:: LISTED RECORDS

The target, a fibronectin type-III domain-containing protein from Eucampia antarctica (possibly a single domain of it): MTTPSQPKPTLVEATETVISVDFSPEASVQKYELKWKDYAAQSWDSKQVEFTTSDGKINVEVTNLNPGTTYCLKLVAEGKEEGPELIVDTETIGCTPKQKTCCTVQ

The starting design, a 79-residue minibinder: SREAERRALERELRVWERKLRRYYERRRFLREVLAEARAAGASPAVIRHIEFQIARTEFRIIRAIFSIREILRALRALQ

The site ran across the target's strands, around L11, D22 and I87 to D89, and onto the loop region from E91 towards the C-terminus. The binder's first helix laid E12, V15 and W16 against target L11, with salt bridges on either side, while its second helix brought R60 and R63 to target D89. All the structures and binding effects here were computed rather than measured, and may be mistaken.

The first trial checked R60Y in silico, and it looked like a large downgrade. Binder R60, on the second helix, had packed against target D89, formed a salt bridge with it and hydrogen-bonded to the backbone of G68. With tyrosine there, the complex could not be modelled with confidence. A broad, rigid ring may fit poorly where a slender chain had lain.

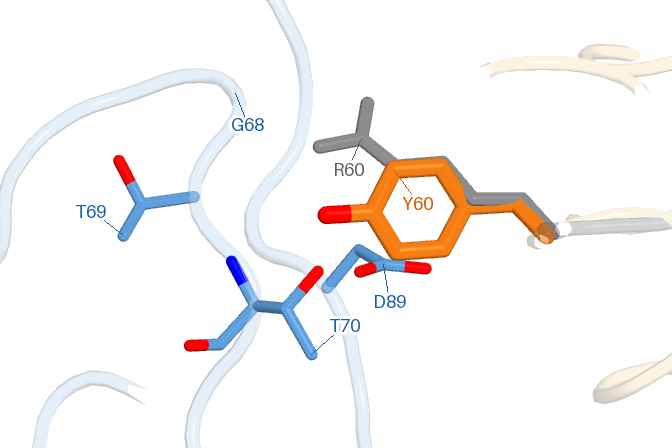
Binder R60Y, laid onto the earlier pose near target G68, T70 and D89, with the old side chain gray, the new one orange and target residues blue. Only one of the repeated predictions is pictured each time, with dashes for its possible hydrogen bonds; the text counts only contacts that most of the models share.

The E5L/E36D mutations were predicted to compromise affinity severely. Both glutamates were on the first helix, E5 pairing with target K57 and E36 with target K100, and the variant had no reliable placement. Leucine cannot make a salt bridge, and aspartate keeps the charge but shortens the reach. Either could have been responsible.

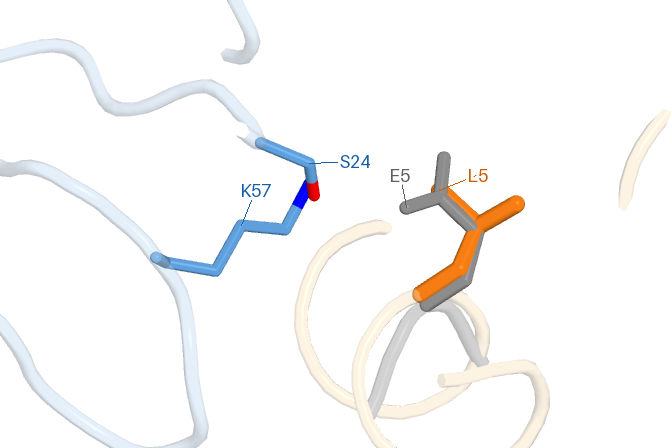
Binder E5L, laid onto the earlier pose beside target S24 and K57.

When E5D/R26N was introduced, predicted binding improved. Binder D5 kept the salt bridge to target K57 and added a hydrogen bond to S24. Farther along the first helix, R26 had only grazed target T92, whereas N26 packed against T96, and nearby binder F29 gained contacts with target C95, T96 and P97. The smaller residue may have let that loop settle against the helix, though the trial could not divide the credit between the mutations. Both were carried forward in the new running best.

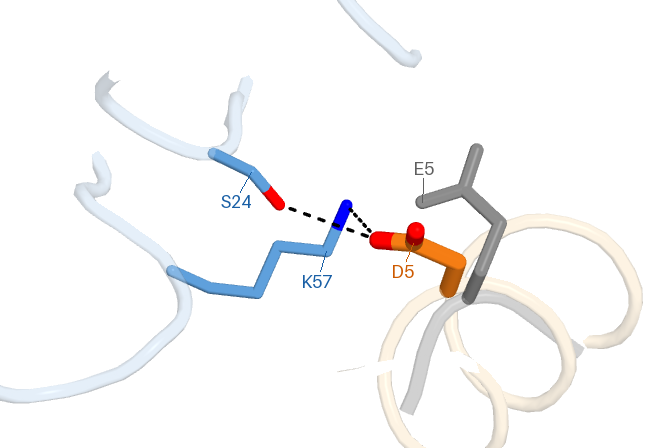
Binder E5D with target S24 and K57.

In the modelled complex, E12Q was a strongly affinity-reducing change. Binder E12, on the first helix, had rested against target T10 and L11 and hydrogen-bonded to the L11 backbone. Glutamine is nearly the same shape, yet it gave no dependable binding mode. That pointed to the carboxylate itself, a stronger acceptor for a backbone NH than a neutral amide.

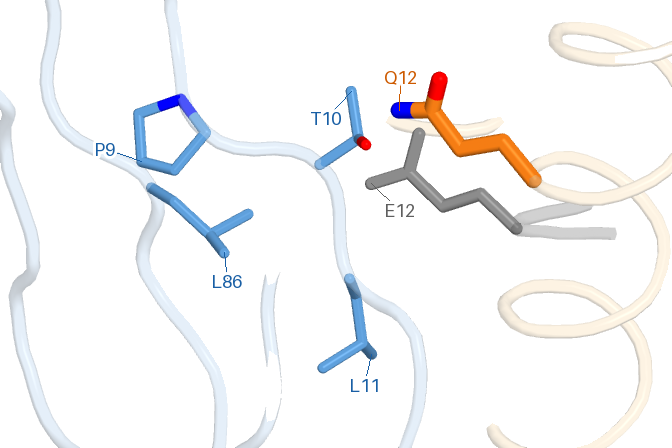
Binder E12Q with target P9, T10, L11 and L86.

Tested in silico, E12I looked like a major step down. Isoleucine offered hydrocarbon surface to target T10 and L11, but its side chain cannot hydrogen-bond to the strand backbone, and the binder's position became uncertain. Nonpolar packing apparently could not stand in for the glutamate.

::::

TASK DETAILS: Write out the lines beginning at the line with "Binder E5D with target S24 and K57." and ending at the last line of the entries. Include no pictures.

ANSWER SPACE:
Binder E5D with target S24 and K57.

In the modelled complex, E12Q was a strongly affinity-reducing change. Binder E12, on the first helix, had rested against target T10 and L11 and hydrogen-bonded to the L11 backbone. Glutamine is nearly the same shape, yet it gave no dependable binding mode. That pointed to the carboxylate itself, a stronger acceptor for a backbone NH than a neutral amide.

Binder E12Q with target P9, T10, L11 and L86.

Tested in silico, E12I looked like a major step down. Isoleucine offered hydrocarbon surface to target T10 and L11, but its side chain cannot hydrogen-bond to the strand backbone, and the binder's position became uncertain. Nonpolar packing apparently could not stand in for the glutamate.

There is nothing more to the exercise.